Segment Start: TASK INPUTS
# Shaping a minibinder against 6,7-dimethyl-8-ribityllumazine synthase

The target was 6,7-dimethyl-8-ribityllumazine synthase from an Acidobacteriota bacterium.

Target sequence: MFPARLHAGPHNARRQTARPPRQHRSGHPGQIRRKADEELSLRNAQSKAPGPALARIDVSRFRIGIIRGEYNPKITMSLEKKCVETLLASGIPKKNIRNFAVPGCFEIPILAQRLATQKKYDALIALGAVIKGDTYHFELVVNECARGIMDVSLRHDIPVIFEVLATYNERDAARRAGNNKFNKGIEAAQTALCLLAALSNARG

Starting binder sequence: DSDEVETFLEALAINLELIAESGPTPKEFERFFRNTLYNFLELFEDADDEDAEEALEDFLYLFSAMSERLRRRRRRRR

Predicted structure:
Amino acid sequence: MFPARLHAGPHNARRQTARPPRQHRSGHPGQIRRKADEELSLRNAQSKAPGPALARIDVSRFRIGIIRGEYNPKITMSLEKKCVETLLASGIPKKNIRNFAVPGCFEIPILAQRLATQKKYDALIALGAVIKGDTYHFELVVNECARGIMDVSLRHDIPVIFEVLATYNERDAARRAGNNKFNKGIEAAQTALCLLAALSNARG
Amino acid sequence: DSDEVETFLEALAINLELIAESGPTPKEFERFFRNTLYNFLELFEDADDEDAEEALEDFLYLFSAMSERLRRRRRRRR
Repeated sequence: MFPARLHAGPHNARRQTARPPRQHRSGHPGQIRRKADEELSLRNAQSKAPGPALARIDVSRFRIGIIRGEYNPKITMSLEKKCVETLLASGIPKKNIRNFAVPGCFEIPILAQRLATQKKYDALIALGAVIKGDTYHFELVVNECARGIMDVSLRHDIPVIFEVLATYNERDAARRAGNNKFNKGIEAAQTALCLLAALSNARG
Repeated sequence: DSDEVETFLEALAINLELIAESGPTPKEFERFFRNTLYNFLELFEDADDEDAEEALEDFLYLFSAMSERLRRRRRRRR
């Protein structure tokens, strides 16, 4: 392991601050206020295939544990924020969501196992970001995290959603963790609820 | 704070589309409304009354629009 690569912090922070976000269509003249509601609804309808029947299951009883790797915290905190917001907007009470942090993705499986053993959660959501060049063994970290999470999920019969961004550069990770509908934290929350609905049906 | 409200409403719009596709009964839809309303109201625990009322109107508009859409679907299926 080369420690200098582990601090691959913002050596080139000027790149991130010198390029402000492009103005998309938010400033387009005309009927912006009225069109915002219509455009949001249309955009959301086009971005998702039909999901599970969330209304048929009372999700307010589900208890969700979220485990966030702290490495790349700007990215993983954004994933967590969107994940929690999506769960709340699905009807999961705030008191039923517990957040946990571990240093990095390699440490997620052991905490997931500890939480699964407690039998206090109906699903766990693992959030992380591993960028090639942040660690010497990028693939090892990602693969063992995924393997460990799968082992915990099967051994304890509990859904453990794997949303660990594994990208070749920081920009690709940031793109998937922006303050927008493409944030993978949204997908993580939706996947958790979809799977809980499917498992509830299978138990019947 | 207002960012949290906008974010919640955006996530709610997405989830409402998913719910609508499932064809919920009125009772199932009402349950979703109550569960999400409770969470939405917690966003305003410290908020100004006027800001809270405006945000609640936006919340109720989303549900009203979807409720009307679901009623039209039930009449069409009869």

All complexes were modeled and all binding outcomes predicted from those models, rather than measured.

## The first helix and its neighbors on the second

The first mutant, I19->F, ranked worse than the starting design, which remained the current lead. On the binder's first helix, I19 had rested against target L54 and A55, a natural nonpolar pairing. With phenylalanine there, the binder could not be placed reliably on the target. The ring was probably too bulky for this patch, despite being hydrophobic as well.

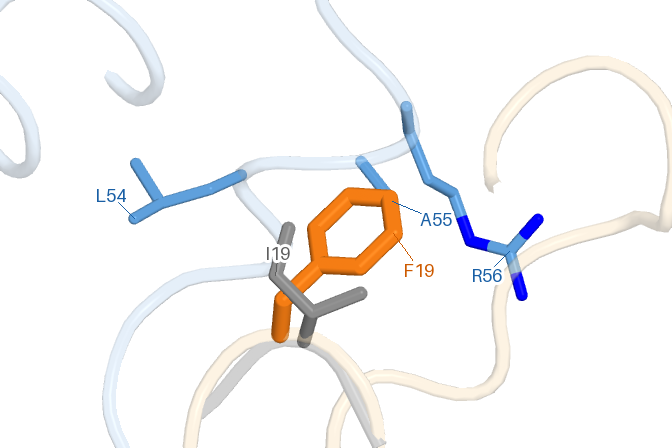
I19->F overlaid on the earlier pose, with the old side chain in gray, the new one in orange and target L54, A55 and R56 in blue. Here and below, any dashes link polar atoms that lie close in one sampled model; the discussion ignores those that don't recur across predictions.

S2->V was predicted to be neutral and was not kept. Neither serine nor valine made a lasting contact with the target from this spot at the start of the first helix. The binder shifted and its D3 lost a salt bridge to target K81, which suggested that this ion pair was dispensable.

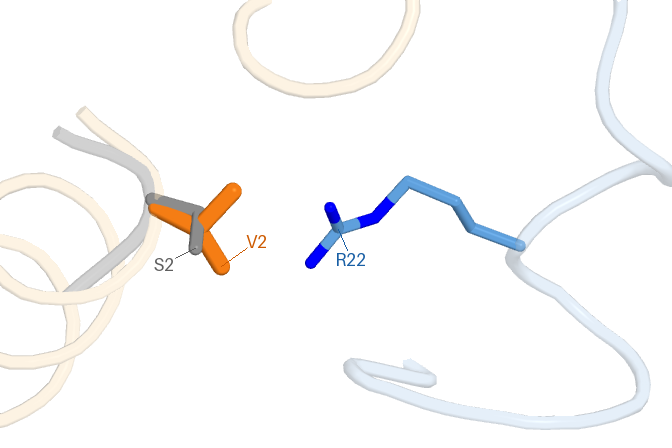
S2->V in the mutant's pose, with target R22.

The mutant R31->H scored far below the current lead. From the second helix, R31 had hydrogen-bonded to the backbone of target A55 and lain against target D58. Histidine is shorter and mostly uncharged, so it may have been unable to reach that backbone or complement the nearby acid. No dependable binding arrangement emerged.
Segment End: TASK INPUTS
* **PROBLEM REQUIREMENTS**: Set out nothing but the lines from the line with "## The first" through the end of the material, reproduced exactly, both ends included, pictures omitted.

* **SOLUTION**:
## The first helix and its neighbors on the second

The first mutant, I19->F, ranked worse than the starting design, which remained the current lead. On the binder's first helix, I19 had rested against target L54 and A55, a natural nonpolar pairing. With phenylalanine there, the binder could not be placed reliably on the target. The ring was probably too bulky for this patch, despite being hydrophobic as well.

I19->F overlaid on the earlier pose, with the old side chain in gray, the new one in orange and target L54, A55 and R56 in blue. Here and below, any dashes link polar atoms that lie close in one sampled model; the discussion ignores those that don't recur across predictions.

S2->V was predicted to be neutral and was not kept. Neither serine nor valine made a lasting contact with the target from this spot at the start of the first helix. The binder shifted and its D3 lost a salt bridge to target K81, which suggested that this ion pair was dispensable.

S2->V in the mutant's pose, with target R22.

The mutant R31->H scored far below the current lead. From the second helix, R31 had hydrogen-bonded to the backbone of target A55 and lain against target D58. Histidine is shorter and mostly uncharged, so it may have been unable to reach that backbone or complement the nearby acid. No dependable binding arrangement emerged.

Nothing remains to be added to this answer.